Where precisely shall the line be drawn between patentable subject matter and unpatentable laws of nature or abstract ideas? Earlier this year, the Supreme Court revived the jurisprudence in this field with its unanimous decision on March 20 in Mayo Collaborative Services v. Prometheus Laboratories, Inc. 556 U.S. ____ (2012), invalidating a patent claim relating to dosing processes for medicine. More recently, this Mathe Court has likewise signaled its potential willingness to shake things up in computer related fields with its order granting certiorari, vacating, and remanding the case WildTangent v. Ultramercial (Supreme Court 2012, Docket 11- 962.) for further consideration by the Court of Appeals for the Federal Circuit in light of its decision in Mayo.

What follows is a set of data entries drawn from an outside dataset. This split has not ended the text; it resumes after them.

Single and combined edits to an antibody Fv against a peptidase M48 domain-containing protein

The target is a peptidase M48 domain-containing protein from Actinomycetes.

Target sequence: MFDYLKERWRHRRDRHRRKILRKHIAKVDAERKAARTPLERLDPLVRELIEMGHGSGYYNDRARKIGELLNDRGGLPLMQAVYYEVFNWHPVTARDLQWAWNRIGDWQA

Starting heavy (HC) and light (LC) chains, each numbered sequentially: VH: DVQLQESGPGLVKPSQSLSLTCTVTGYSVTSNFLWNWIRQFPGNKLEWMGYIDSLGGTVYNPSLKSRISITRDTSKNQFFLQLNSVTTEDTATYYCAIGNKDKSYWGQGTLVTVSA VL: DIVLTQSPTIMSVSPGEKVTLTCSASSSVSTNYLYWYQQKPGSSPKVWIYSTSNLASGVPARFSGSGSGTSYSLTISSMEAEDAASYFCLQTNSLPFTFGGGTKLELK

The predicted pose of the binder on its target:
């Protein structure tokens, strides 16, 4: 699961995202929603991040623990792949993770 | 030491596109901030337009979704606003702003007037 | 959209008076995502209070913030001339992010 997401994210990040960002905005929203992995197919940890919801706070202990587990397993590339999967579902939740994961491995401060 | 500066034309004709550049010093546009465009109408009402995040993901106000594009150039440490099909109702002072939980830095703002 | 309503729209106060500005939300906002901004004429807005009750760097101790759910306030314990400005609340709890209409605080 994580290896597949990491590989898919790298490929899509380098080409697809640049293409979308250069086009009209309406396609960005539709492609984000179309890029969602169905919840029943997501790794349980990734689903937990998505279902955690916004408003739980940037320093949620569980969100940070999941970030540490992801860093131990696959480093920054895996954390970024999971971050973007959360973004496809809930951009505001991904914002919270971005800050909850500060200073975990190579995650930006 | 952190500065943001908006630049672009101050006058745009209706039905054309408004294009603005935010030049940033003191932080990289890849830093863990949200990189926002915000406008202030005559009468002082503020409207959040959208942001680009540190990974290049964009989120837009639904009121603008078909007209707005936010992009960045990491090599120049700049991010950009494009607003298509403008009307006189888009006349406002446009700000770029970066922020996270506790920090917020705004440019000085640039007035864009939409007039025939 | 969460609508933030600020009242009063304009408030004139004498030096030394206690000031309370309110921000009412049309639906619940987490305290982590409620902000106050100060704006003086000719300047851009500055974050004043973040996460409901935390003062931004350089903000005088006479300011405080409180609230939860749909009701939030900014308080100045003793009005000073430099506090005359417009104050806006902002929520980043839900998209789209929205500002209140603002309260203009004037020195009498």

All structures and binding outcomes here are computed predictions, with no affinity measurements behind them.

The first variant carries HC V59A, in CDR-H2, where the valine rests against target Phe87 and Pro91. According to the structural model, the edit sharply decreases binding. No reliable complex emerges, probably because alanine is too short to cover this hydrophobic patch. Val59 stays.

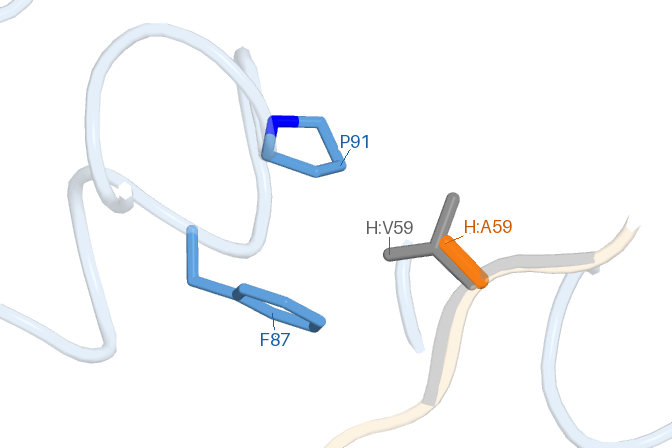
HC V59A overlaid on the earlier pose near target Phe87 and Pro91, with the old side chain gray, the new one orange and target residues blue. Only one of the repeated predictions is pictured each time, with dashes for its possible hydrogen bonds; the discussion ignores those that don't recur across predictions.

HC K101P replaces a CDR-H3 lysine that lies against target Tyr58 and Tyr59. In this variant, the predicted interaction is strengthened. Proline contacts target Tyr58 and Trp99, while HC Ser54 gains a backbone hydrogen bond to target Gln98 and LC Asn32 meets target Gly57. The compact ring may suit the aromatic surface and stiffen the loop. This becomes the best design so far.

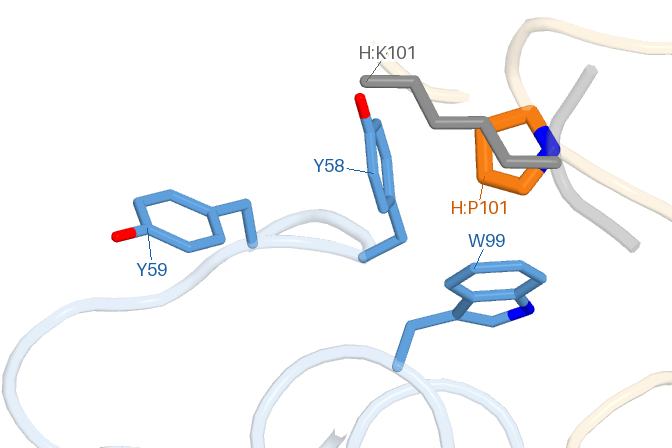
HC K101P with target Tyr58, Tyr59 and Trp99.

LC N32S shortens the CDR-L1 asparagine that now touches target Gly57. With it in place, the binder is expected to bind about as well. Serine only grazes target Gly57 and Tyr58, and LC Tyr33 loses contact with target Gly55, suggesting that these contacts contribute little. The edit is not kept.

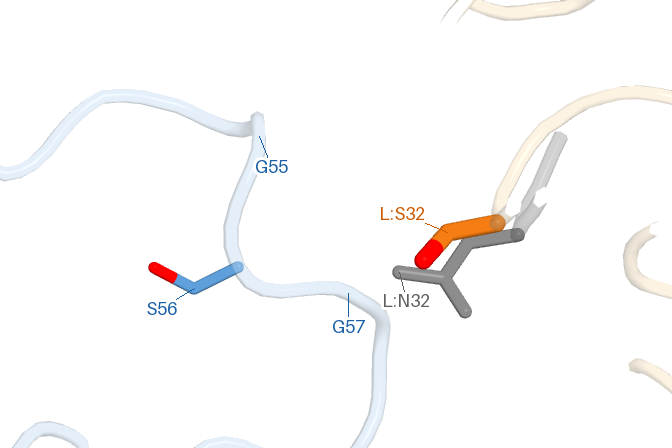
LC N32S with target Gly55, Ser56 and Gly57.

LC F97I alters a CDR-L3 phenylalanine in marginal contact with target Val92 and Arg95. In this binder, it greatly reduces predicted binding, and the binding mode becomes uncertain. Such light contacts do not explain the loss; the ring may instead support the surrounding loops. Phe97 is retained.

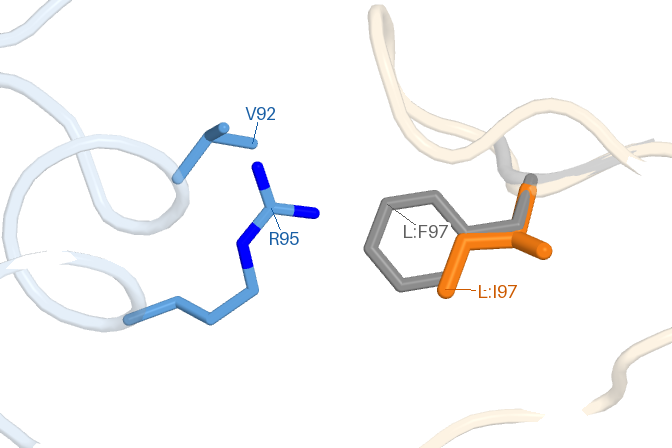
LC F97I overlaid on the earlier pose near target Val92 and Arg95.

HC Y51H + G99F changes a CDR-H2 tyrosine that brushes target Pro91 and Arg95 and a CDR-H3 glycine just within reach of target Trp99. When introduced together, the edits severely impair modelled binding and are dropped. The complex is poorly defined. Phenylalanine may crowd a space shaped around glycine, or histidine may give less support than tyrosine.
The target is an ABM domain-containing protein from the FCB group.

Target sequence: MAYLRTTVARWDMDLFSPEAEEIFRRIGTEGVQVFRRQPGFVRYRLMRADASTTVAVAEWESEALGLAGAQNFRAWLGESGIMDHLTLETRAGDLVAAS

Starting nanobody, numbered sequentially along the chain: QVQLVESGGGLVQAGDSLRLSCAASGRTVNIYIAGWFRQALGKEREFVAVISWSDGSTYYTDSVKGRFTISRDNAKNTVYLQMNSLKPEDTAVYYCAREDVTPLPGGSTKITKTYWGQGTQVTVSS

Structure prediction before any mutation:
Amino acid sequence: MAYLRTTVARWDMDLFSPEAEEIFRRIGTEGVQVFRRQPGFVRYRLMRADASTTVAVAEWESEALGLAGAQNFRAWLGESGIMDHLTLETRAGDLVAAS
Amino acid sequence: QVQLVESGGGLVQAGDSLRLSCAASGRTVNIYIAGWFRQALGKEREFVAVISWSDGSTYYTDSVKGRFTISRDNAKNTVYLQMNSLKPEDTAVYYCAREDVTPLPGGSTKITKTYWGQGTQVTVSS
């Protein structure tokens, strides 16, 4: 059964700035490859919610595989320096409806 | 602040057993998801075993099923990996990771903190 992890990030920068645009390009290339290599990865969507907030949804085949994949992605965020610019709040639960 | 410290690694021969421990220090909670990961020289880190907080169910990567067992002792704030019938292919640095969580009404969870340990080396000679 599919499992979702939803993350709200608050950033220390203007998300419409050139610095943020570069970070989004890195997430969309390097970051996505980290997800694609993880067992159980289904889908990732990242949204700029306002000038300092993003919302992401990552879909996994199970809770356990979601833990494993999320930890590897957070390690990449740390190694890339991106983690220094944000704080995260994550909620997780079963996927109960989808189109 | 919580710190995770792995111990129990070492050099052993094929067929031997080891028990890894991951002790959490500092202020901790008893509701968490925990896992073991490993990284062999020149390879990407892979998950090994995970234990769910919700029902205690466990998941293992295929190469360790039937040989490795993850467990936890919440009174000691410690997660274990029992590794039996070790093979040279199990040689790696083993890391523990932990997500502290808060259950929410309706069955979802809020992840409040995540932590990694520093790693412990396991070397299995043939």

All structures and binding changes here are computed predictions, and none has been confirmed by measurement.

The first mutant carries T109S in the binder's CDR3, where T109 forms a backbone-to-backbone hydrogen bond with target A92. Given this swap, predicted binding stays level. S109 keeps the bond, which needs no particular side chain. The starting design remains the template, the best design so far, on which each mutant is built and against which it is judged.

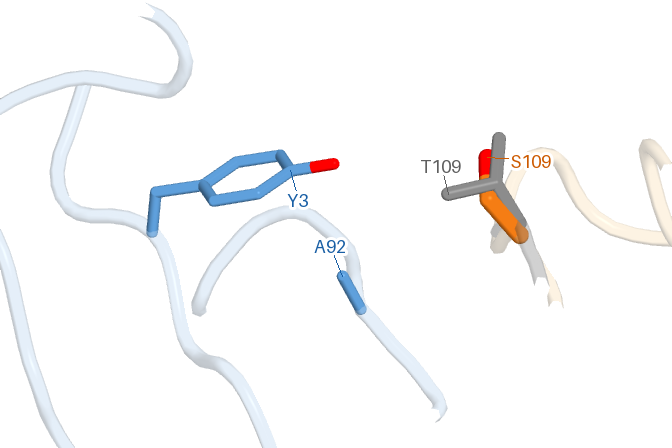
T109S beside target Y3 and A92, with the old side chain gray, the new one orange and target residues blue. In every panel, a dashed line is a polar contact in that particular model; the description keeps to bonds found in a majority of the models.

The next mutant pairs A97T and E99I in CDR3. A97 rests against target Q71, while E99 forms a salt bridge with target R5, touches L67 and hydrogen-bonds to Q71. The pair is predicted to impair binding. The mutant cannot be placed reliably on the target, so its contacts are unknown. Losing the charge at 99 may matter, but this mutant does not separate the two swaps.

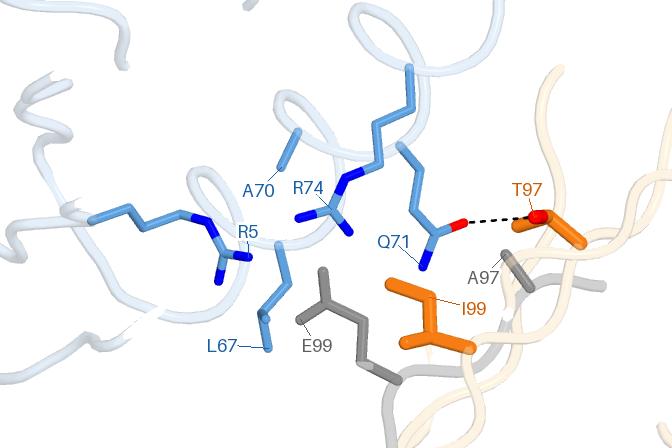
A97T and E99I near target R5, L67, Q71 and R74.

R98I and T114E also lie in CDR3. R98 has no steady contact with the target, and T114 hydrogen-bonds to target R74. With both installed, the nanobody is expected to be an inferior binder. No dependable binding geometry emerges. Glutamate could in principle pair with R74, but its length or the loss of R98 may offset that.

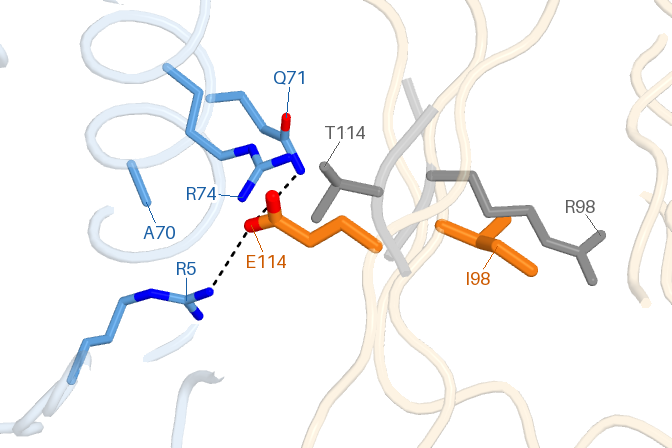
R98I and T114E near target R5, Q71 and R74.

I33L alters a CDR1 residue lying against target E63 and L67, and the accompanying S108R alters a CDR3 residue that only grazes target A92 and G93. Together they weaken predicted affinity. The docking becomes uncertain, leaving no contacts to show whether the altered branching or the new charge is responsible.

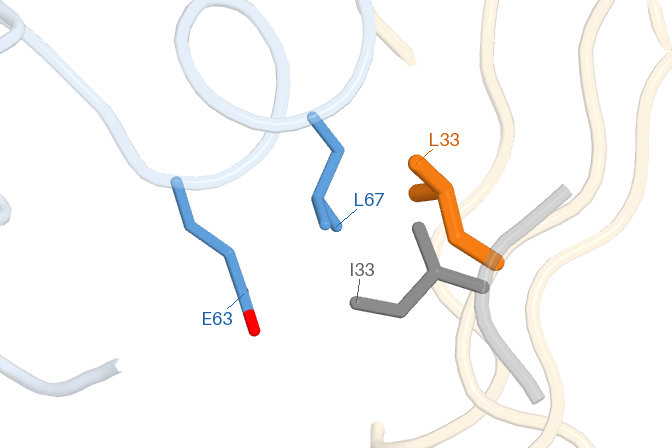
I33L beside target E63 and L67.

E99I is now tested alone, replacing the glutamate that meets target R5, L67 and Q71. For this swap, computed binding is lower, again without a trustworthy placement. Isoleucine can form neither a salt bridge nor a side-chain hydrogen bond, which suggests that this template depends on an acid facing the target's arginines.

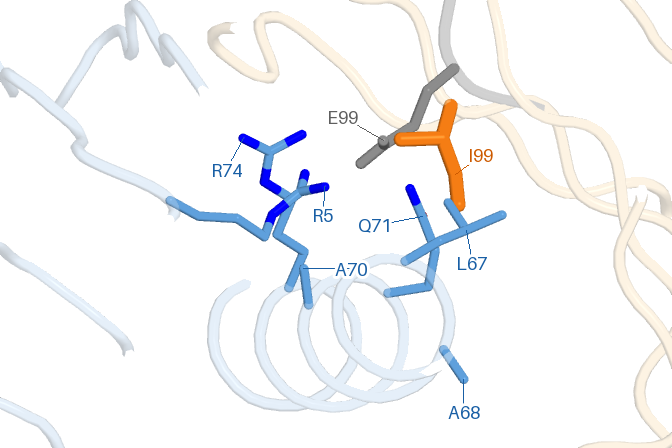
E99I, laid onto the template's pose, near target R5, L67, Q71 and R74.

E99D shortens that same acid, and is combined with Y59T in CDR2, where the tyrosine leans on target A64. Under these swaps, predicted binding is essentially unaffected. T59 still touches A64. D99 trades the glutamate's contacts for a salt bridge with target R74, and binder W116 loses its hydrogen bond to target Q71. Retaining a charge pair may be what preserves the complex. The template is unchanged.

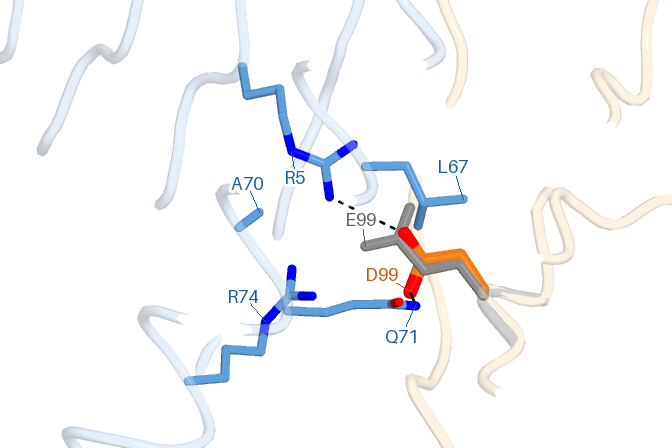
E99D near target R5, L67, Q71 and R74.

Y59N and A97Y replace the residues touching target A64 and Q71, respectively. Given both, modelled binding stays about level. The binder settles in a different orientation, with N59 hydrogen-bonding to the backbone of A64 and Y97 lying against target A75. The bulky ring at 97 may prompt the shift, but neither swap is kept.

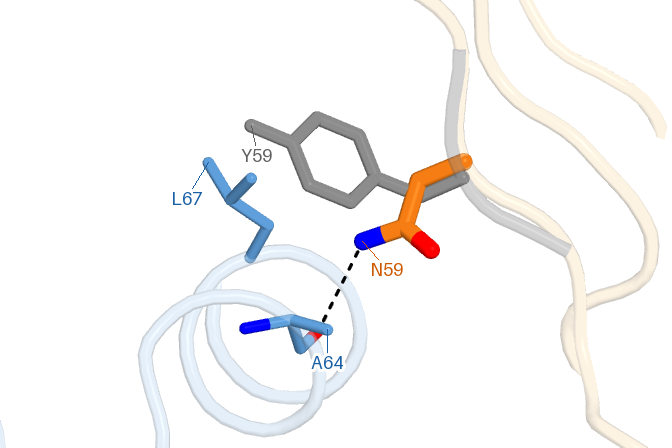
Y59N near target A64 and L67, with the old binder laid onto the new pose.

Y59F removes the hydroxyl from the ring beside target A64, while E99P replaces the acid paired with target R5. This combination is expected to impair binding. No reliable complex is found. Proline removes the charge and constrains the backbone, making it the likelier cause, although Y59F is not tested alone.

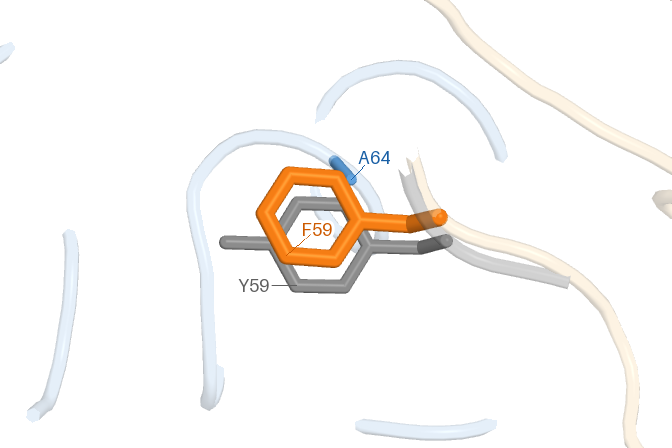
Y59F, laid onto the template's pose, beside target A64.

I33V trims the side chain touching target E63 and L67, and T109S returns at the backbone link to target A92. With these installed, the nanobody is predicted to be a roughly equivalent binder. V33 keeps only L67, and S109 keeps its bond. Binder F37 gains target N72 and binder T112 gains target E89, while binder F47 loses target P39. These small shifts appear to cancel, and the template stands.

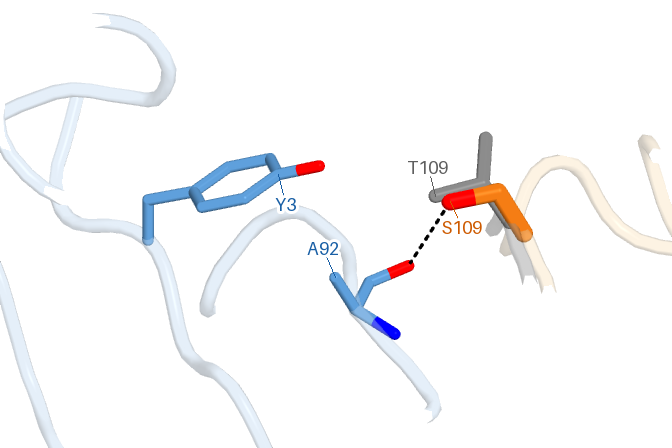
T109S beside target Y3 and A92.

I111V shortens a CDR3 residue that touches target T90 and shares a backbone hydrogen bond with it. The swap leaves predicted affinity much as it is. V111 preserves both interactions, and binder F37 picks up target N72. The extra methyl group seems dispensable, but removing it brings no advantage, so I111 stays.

In its Mayo analysis, the Supreme Court found that the claims at issue covered “processes that help doctors who use thiopurine drugs to treat patients with autoimmune diseases determine whether a given dosage level is too low or too high. … We must determine whether the claimed processes have transformed these unpatentable natural laws into patent eligible applications of those laws.” Ultimately, the Court concluded that the Mayo claims had not transformed the natural laws into patent eligible applications. Particularly, the Court found that, 1) a law of nature is unpatentable subject matter, and 2) an application of a law of nature is unpatentable if said application merely uses elements well known in the art. The “law of nature” in these claims was the relationship between levels of a certain chemical in the blood, and the knowledge that a drug dosage was too high or too low. The “elements well known in the art” were steps adjusting the dosage based on the law of nature. These elements could not make these claims patent eligible subject matter because, as Justice Breyer explained, “[t]he steps in the claimed processes (apart from the natural laws themselves) involve well-understood, routine, conventional activity previously engaged in by researchers in the field.”

Ultramercial’s claims, on the other hand, are not about medicine or laws of nature at all - rather, they are directed to “a method for distributing copyrighted products (e.g., song, movies, books) over the Internet where the consumer receives a copyrighted product for free in exchange for viewing an advertisement, and the advertiser pays for the copyrighted content.” Ultramercial v. Hulu, (CAFC 2011.) But, what does this have to do with Mayo and its limitation on claiming laws of nature?

The answer to this question will not be known at least until Ultramercial is decided again by at least the Federal Circuit, and perhaps the Supreme Court, which is likely to be several years from now. One possibility, however, is to be found in a comparison of the Supreme Court’s analysis in Mayo with the Federal Circuit’s analysis of Ultramercial’s claim. In Ultramercial, the Federal Circuit describes the ‘545 patent as “not simply claim[ing] the age-old idea that advertising can serve as currency. Instead the ‘545 patent discloses a practical application of this idea,” and goes on to recite the ten steps required by the ‘545 claims, and discuss the complexity of the computer programming required to implement them.

The contrast arises because, in Mayo, the Supreme Court found that a patent effectively claiming a law of nature is not saved by simply adding other elements, unless those elements go beyond “wellunderstood, routine, conventional activity previously engaged in by researchers in the field.” On the other hand, in Ultramercial, the Federal Circuit found that a practical application of an abstract idea is brought within the realm of patent eligibility when implemented by specific technological steps.

If the Court is thinking along these lines, it creates two possibilities. First, the Court may want to expand the Mayo style analysis to encompass not just claims that include “laws of nature” but also claims that encompass “abstract ideas.” In other words, if Mayo’s “law of nature” is not saved by well-known elements, then neither should Ultramercial’s “abstract idea.”

On the other hand, it is equally possible that the Court may have remanded Ultramercial because it wants to limit it’s Mayo analysis to “law of nature” cases, and exclude the other traditional categories of non-statutory subject matter: “natural phenomena” and “abstract ideas.” There is some historical precedent in this approach, if one looks to the Supreme Court’s patent-eligibility trilogy. In Gottschalk v Benson and Parker v Flook, the Supreme Court seemed to “narrow” the field of patentable inventions by restricting subject matter eligibility. However, shortly thereafter, in Diamond v. Chakrabarty, the Court backed away from the narrowing analysis, giving the patent law a wide scope of eligibility which continues to this day.